Popular author, Chimamanda Adichie has mourned her father who died after a brief illness on June 10.
Taking to Facebook on Saturday, she lamented that she can’t come into the country following the closures of the nation’s airports.
In her tributes, Adichie noted with pains that her heart is broken; stressing that she can’t belive writing about her beloved father in the past tense.
According to the novelist, the loss of her dad has profoundly changed her life, adding that “grief is a cruel kind of education”.
Chimamanda described her beloved father, James Adichie, as “Nigeria’s first professor of Statistics” who “studied Mathematics at Ibadan and got his PhD in Statistics from Berkeley, returning to Nigeria shortly before the Biafran War.”
Continuing she said: “I am writing about my father in the past tense, and I cannot believe that I am writing about my father in the past tense.

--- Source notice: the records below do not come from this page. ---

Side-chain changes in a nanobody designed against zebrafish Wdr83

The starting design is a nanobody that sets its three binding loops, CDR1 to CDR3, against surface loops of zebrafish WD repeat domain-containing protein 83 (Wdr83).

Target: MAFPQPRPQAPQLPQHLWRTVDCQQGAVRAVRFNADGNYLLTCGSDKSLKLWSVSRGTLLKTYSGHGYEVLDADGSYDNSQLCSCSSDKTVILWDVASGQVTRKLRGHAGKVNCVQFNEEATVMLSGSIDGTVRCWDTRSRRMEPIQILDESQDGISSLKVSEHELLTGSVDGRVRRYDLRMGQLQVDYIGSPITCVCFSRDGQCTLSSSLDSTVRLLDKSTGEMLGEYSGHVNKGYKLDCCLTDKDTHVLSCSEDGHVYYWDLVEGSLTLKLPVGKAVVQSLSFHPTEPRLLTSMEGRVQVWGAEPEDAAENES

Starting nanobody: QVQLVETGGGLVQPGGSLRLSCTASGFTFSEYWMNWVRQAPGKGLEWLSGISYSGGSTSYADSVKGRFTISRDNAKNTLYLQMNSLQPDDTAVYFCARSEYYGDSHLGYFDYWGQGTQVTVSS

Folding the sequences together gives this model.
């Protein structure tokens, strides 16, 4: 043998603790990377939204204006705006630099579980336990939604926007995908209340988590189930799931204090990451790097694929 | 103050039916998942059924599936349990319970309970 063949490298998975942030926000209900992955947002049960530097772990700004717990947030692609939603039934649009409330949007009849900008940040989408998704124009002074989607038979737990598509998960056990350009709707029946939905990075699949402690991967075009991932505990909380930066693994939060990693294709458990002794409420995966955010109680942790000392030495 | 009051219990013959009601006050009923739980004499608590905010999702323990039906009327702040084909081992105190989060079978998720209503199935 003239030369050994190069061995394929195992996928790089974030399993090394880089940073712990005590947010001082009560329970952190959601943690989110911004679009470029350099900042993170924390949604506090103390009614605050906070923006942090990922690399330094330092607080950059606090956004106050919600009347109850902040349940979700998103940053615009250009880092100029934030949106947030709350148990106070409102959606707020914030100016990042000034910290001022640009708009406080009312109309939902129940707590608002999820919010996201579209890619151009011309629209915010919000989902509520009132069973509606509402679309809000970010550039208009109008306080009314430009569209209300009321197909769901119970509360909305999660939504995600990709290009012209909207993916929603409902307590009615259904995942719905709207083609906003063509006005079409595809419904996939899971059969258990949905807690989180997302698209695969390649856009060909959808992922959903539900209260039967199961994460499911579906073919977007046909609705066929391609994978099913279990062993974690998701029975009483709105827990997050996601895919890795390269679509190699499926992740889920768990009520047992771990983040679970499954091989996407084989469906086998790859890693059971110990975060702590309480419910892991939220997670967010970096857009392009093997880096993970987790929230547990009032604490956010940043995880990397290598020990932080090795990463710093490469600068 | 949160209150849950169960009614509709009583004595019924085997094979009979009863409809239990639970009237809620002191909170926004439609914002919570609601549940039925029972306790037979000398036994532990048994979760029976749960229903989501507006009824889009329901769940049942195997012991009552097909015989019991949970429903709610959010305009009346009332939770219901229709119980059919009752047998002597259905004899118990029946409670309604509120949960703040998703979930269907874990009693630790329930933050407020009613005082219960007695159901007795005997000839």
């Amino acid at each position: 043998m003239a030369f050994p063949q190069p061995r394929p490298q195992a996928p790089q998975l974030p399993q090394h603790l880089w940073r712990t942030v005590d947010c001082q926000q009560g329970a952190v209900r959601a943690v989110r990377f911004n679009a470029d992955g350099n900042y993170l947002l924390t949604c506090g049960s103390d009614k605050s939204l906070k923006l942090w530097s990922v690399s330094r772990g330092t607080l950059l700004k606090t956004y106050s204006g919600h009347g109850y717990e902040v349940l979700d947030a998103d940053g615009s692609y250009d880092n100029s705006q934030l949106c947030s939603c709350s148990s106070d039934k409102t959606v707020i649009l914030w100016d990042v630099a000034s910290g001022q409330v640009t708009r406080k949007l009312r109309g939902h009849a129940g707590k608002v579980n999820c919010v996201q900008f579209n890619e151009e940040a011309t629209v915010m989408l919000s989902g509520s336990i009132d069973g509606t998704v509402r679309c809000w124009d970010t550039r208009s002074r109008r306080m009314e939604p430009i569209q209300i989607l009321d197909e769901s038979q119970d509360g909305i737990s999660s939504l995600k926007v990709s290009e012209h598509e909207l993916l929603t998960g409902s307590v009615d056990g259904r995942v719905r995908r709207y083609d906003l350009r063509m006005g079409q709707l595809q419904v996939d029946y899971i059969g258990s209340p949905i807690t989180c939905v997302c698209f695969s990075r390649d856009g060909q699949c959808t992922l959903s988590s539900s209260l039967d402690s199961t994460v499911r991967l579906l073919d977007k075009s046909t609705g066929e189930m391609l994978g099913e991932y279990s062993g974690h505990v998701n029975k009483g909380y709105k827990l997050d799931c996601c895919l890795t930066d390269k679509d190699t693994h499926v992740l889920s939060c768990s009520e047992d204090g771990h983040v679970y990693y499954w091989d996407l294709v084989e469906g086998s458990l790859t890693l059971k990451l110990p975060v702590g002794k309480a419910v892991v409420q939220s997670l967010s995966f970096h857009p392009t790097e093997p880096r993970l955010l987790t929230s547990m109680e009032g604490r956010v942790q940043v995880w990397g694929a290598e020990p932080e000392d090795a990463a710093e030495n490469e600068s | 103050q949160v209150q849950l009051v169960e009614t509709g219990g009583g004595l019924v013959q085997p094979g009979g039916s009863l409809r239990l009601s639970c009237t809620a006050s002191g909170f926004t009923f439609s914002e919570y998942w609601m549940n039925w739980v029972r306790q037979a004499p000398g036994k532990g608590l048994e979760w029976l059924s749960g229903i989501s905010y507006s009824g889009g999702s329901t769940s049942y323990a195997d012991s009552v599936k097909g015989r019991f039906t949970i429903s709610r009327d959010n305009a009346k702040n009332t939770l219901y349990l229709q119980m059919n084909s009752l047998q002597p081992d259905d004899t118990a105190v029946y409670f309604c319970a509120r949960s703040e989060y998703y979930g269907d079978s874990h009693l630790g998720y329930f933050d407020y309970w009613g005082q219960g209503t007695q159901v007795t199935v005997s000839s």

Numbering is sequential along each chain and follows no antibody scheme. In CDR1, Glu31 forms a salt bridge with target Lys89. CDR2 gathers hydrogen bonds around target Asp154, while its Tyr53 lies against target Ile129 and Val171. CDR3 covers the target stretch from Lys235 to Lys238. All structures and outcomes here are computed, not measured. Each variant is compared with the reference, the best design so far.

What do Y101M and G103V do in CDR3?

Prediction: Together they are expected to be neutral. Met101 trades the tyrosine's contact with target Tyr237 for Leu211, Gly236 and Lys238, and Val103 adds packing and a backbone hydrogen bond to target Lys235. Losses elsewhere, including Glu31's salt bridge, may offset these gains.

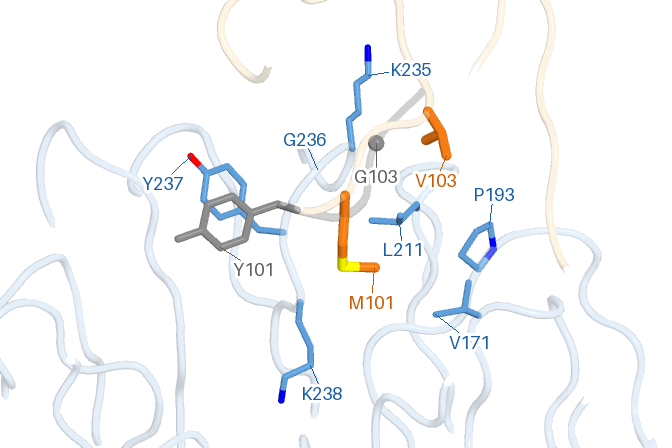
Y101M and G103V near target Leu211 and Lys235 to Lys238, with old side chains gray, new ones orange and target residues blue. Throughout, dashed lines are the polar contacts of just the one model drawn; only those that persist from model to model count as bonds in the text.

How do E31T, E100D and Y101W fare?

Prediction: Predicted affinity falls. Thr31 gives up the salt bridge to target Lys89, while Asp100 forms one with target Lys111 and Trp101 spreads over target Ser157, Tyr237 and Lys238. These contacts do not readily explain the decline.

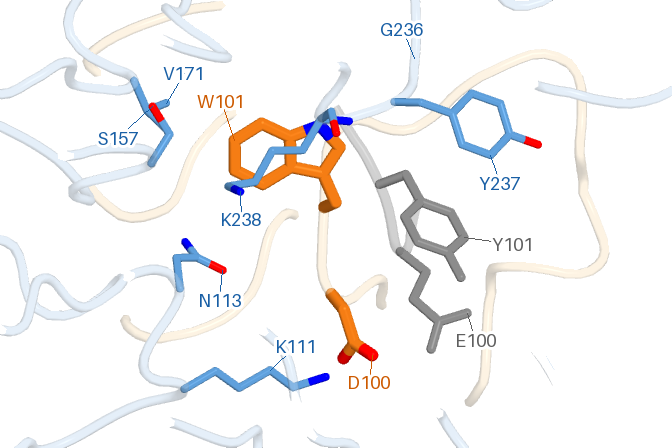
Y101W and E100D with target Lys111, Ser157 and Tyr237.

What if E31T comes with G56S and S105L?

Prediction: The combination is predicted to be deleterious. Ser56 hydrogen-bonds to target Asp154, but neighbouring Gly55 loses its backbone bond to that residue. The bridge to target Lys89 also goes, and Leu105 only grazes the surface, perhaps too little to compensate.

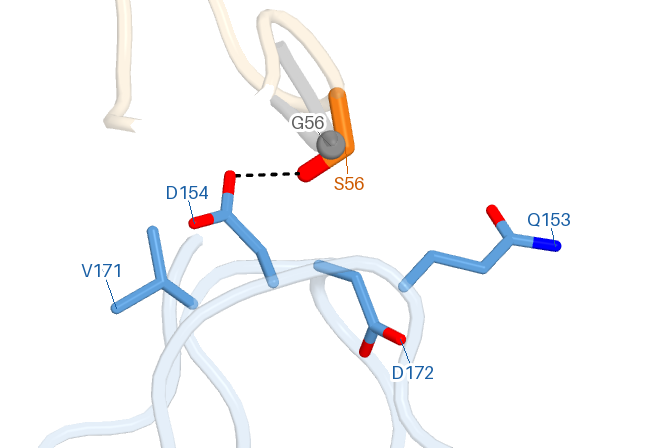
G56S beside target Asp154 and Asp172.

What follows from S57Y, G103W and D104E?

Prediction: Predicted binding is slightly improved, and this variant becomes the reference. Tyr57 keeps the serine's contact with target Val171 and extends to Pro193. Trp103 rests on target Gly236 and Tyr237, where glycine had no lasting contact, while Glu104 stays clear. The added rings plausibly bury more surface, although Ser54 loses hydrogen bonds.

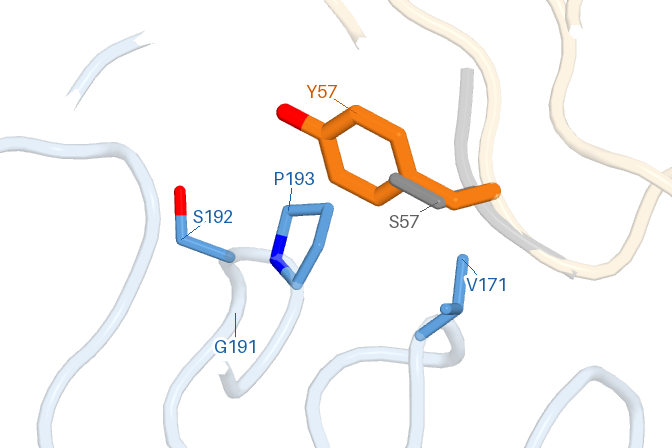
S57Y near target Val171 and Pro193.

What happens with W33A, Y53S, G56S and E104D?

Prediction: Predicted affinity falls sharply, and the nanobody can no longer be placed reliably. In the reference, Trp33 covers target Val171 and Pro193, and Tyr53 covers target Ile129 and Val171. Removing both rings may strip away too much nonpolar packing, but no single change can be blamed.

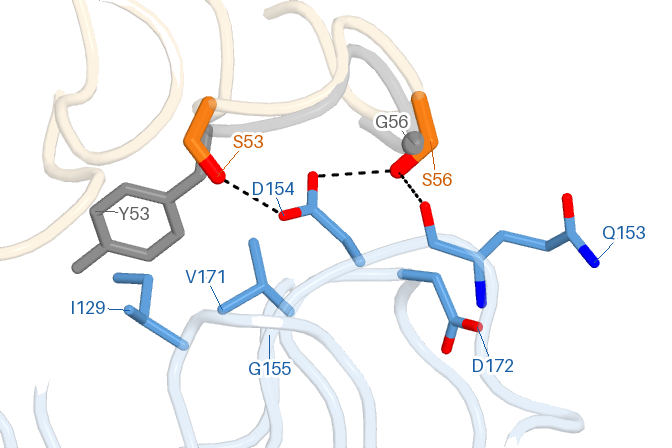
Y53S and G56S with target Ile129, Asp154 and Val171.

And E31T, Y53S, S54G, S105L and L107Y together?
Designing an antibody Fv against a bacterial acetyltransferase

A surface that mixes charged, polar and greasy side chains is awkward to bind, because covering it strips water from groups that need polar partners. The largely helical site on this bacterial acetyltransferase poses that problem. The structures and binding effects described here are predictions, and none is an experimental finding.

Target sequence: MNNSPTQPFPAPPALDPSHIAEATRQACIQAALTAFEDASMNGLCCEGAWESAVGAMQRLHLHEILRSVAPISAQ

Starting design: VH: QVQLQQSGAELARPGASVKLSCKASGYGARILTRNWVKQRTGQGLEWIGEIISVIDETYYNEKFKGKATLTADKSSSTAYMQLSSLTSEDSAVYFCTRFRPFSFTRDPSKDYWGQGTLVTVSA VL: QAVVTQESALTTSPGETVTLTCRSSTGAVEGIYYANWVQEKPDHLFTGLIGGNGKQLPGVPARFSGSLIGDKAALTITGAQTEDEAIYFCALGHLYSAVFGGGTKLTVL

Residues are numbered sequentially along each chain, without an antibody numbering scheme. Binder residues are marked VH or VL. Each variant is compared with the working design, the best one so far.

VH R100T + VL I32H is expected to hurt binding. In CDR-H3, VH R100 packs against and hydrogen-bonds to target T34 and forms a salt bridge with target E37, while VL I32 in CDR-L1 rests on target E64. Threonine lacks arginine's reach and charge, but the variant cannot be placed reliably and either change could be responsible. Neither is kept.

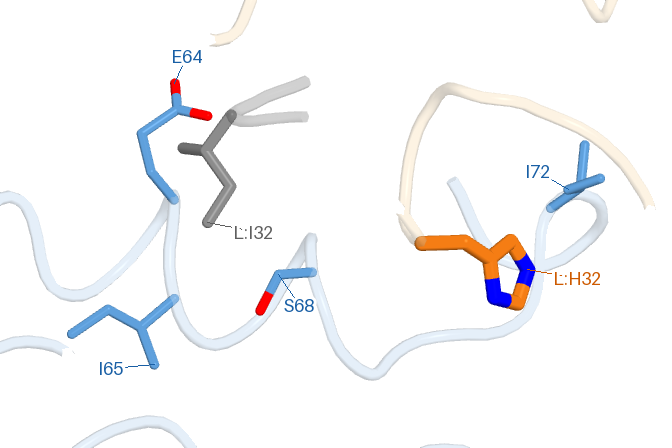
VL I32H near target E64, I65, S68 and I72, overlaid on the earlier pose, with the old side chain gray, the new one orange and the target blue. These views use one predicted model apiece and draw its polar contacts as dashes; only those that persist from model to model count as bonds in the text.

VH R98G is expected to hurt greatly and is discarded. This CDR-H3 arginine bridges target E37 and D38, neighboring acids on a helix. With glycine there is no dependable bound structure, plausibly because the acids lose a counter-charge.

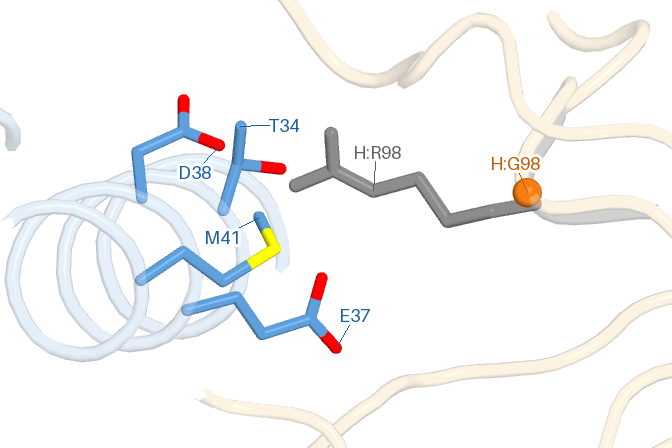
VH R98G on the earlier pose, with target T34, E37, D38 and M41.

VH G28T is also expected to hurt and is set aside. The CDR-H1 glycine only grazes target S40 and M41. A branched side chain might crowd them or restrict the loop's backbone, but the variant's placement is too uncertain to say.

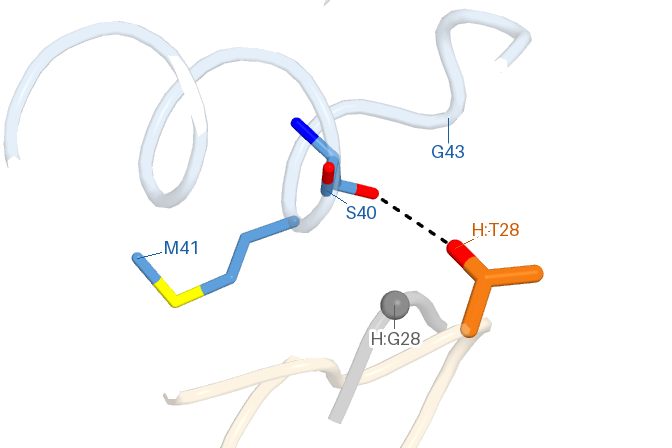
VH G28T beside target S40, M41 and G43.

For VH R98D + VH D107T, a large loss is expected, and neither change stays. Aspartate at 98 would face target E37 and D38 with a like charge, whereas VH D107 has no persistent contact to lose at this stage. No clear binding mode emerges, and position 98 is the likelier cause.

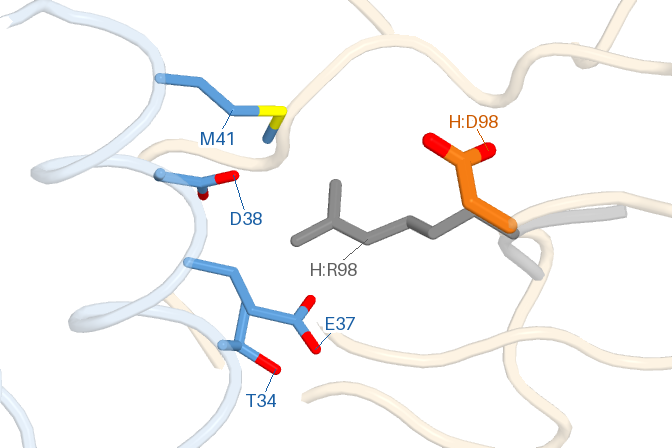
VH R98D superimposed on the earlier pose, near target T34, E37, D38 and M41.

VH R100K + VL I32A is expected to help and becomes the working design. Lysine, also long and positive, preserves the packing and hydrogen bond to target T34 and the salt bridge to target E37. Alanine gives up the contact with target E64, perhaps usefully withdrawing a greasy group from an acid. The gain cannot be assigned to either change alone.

My heart is broken.
“Grief is a cruel kind of education. You learn how ungentle mourning can be, how full of anger. You learn that your side muscles will ache painfully from days of crying. You learn how glib condolences can feel.
“Sleep is the only respite. On waking, the enormity, the finality, strikes – I will never see my father again. Never again. I crash and go under the urge to run and run, to hide from this.
“The shallow surface of my mind feels safest because to go deeper is to face unbearable pain. All the tomorrows without him, his wisdom, his grace.”